Question 1: Application of 2D Solid Elements
Simplification of complex geometry to perform an efficient analysis of a mechanical or structural problem is a critical step the Computer Aided Engineering analyst must make. In particular, simplifying complex 3D problems into 2D can be beneficial, reducing setup, solve times and allowing for rapid design optimisation.
For this task you are required to identify a series of physical problems which lend themselves to being simplified to the use of a 2D solid element.
You are required to:
Describe and discuss the differences of the 2D Solid Element types:
o Plane Stress;
o Plane Strain; and
o Axisymmetric.
Provide 4 realistic case studies in which the simplification from 3D to 2D solid elements can be made for each of the 2D Solid Element types proposed above.
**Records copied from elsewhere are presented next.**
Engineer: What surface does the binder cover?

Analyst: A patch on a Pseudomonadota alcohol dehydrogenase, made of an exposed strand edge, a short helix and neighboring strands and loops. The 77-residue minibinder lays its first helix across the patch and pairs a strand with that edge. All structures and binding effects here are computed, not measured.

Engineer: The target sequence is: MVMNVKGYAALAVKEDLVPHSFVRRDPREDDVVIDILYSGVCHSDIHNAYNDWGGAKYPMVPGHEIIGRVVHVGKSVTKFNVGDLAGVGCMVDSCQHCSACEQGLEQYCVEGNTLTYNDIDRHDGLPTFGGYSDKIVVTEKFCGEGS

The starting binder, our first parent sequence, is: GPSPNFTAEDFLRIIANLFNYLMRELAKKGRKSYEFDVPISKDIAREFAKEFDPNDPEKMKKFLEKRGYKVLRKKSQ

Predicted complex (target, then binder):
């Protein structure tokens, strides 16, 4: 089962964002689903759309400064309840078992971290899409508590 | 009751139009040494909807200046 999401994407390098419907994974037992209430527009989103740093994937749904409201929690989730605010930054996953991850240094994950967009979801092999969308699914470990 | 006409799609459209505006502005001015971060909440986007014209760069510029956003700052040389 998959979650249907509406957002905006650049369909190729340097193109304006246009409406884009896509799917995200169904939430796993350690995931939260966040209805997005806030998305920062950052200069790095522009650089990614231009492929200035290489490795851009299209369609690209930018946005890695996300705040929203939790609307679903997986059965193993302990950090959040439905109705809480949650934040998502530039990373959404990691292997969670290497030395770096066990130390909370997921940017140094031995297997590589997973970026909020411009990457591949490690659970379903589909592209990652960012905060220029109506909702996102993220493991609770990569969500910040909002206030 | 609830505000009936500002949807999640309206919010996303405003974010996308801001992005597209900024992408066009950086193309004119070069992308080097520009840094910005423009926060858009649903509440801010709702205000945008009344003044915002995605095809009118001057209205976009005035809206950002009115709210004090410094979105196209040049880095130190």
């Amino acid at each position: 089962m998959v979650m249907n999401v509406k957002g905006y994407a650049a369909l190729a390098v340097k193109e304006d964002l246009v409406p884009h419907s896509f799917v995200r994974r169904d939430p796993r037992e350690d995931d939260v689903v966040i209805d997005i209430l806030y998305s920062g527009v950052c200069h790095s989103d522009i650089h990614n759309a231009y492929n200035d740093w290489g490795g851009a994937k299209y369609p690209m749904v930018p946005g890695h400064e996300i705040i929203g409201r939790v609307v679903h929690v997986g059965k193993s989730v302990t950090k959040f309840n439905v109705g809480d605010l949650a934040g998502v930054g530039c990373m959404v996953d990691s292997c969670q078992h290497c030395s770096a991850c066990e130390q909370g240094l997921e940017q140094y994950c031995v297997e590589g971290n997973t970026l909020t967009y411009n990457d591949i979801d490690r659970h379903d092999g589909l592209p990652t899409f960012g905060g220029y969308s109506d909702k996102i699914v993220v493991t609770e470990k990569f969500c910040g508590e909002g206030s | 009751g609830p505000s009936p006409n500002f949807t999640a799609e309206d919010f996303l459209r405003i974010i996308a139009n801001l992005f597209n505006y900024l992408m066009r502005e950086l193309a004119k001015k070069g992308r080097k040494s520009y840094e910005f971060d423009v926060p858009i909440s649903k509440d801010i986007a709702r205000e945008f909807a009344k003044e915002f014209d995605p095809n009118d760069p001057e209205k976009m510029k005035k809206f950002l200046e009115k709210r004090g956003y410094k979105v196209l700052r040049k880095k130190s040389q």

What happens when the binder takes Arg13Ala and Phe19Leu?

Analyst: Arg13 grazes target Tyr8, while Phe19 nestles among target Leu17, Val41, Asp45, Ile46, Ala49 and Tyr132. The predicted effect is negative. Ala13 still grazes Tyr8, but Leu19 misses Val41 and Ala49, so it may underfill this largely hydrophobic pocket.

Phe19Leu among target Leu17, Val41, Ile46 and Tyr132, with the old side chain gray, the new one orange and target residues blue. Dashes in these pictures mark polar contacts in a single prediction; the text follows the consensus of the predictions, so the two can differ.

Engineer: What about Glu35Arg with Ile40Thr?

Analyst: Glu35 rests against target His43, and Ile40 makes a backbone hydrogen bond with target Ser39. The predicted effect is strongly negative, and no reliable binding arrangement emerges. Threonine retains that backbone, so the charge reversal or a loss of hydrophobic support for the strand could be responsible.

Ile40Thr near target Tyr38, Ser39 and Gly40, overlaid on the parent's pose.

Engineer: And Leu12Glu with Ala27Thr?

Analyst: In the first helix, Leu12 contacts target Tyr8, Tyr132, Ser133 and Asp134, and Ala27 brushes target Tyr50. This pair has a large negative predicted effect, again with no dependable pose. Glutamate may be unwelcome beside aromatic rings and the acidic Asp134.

You must describe and discuss why the simplification is suitable. Include schematics and support mathematically if able to do so. This should be conducted clearly, with clearly defined boundary conditions etc.
Setup an ANSYS FE model for one of the case studies discussed above for each element type. Therefore, three models: one for the plane stress, plane strain and axisymmetric element assumptions.
Present the FE setup (element selection, mesh, boundary conditions etc.), results and a detailed discussion of the suitability for the 2D assumption in a clear and structured report. Describe and discuss the critical results for the particular analysis?
Question 2: Bar Element
Considering an aluminium rod under compression, its FE model is an assembly of two bar elements as shown in the figure below. The rod has a square cross-section (30 mm x 30 mm) and the Youngs Modulus of the aluminium is 70 GPa.
Determine
1) the nodal displacements at nodes 1-3;
2) the reaction at node 1; and
3) the axial stresses and strains in each element.
Question 3: Truss Structure - Update
Consider the three membered planar truss-structure shown in the figure below. All members of the truss have identical square cross-sectional area (A) of 25 mm x 25 mm, and Youngs Modulus (E) = 210 GPa. The hinged joints, A, B and C allow free rotation of the members about the z-axis.
Determine:
1) the horizontal and vertical displacements at joint C;
2) the reaction forces at each support;
3) the stress and strain of each member.